終わった7時半頃にはあたりまえですが、なんにも見えない状況でした。寒かったしね。
だけどもただ一つ言えることは、滅茶苦茶しんどかったけど、楽しかった~ってことですね~。
人生はしんどいことの方が多いじゃないですか。その一つ一つを楽しんで乗り越えていけるマゾさは、今も昔も絶対必要です。
番組名はまだ伏せときます。
放送予定は4月後半から5月前半の日曜日だそうです。

山と海と

ピサダミチ
今日は畑に植えた野菜の苗の支えにする細い竹を切りに、そばの山へと上る。山とは言うが、実はこちらが昔の祖納部落の跡。通称上村。今僕らが住む場所は下村と呼ばれた場所で、かっては今のような住宅地ではなく、田んぼだったという。
水がある低い場所は田んぼで、水のない高い場所に人が住む。少しでも多くの田んぼが得られると同時に湿地に住むマラリヤ蚊からの被害を逃れるためでもあったらしい。
この上村と下村を繋ぐ道、これが写真のピサダ道。大きな砂岩が敷き詰められた100メートルほどの上り坂だ。内地では神社や寺などで珍しくもないが、八重山や西表ではこうしたものは珍しい。問題は、階段状ではなく、スロープのように敷き詰めてある点。苔生した岩は実に滑る。
おばあたちも岩の上ではなく、岩の脇の、水が流れた跡にできた土の道を歩く。
文化財に、という話もあるが、僕はこのまま維持できるのならそれでいいと思う。
ツバメウオの子供
昼から僕はフィールド調査にカヤックで船浦へ。今日は潮が引いているので家族と義父母は、家の前の海に遊びに行った。

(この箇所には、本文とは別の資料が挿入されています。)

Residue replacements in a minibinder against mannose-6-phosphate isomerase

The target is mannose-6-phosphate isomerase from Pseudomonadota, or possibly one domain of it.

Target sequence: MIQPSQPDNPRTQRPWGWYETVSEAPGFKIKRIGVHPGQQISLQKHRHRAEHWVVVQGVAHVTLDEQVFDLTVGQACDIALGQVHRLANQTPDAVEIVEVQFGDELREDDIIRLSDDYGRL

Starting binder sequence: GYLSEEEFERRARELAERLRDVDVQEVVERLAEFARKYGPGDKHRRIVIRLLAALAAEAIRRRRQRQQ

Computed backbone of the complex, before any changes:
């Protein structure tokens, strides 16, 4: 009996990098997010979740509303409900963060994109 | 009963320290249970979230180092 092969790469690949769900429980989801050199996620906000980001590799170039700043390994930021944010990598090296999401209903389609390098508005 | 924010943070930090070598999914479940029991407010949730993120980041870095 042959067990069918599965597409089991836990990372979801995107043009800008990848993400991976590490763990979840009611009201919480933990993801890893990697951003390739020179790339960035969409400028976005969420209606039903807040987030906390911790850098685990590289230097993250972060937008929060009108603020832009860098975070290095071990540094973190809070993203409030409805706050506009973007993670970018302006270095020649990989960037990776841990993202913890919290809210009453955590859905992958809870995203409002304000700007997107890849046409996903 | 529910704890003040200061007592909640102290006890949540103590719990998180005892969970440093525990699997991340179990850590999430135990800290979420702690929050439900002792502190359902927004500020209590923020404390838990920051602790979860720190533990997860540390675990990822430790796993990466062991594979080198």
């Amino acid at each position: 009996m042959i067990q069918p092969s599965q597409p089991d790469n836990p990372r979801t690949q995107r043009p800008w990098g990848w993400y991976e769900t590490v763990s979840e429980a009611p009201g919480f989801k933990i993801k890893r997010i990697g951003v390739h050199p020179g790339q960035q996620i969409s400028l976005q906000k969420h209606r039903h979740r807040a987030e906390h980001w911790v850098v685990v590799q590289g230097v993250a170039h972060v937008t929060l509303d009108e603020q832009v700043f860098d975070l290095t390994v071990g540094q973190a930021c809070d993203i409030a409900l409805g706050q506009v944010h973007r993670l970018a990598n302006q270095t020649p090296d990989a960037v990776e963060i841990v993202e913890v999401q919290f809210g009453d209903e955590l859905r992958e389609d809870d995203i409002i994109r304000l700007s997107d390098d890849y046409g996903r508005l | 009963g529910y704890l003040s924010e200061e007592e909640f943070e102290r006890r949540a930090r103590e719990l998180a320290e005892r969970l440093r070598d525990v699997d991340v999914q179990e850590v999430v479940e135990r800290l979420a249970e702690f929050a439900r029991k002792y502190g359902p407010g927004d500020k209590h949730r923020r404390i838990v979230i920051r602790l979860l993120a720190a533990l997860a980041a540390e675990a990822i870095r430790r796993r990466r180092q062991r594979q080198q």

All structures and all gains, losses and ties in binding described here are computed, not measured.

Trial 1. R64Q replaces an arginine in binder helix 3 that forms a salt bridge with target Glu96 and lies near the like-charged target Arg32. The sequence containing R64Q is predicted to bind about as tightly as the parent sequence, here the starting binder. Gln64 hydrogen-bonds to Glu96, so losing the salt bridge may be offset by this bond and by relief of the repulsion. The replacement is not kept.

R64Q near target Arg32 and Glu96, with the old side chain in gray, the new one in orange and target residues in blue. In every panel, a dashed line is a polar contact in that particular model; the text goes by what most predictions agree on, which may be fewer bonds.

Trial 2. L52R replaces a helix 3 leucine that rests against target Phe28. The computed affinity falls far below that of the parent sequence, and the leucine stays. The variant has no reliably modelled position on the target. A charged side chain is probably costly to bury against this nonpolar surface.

海底に取り残された、ナマコやヒトデ、イソギンチャク、小魚の観察だ。僕の娘はこんなのが大好き。
いい環境に育っている。その素晴らしさを理解することなく、育ってから、ああ他の人とは違うんだ・・・と気付くんだろうな。
帰ってきたら、箱メガネの中に一匹の魚が。
浅くなりすぎた海に哀れしていたのを救ってあげたらしい。最初はただの葉っぱと思ったそうだ。今日一番の獲物。
僕に報告がてら自慢げに見せた後、潮の戻ってきた海に返しに行ったようです。

小学校入学お祝い

小学校入学祝
今日が西表校の入学式。小学生では5人が新1年生として入学しました。
そして、この日も夜は新入生のある家に地域住民が集まってのお祝い。今日は5人なので5件を梯子します。
3月4月は色々お祝いがあったり飲む機会の多い時期です。なかなか体調管理も大変です。お祝いの度に3キロ太る僕。なかなか痩身計画が進みません。
しかし、すごいね~、みんな。先輩が三線を弾き出すと、しっかり踊れる人が踊ります。写真に写っている2人はランドセルとヘルメットは被っていますが、勿論新入生ではありません。女子青年です。
即興の余興ながら、しっかり踊れて、笑いも拍手も取れる。
なんと芸達者な島でしょう。無芸な僕にはなかなか辛い部分もあります。(笑)
この日、このお宅では、眠りかけているところ当の新入生が無理やり叩き起こされて、いやいや目出度節を踊らされおりましたが、保育所で覚えたというそれは、また喝采を集める立派で可愛らしいものでした。芸ってのは仕込まれるものなんでしょうね。
芸人もまたよし!頑張れ、新入生!

新モズク

水中のモズク
去年採って保存しておいたモズクがついに底をついた。緊急に海に行って、モズクを調達してこなければ、ツアーの出戸ソバの具が一つ減ってしまう。
6種類の具とソバ、そしてスープで末広がりの八種混合が出戸ソバ。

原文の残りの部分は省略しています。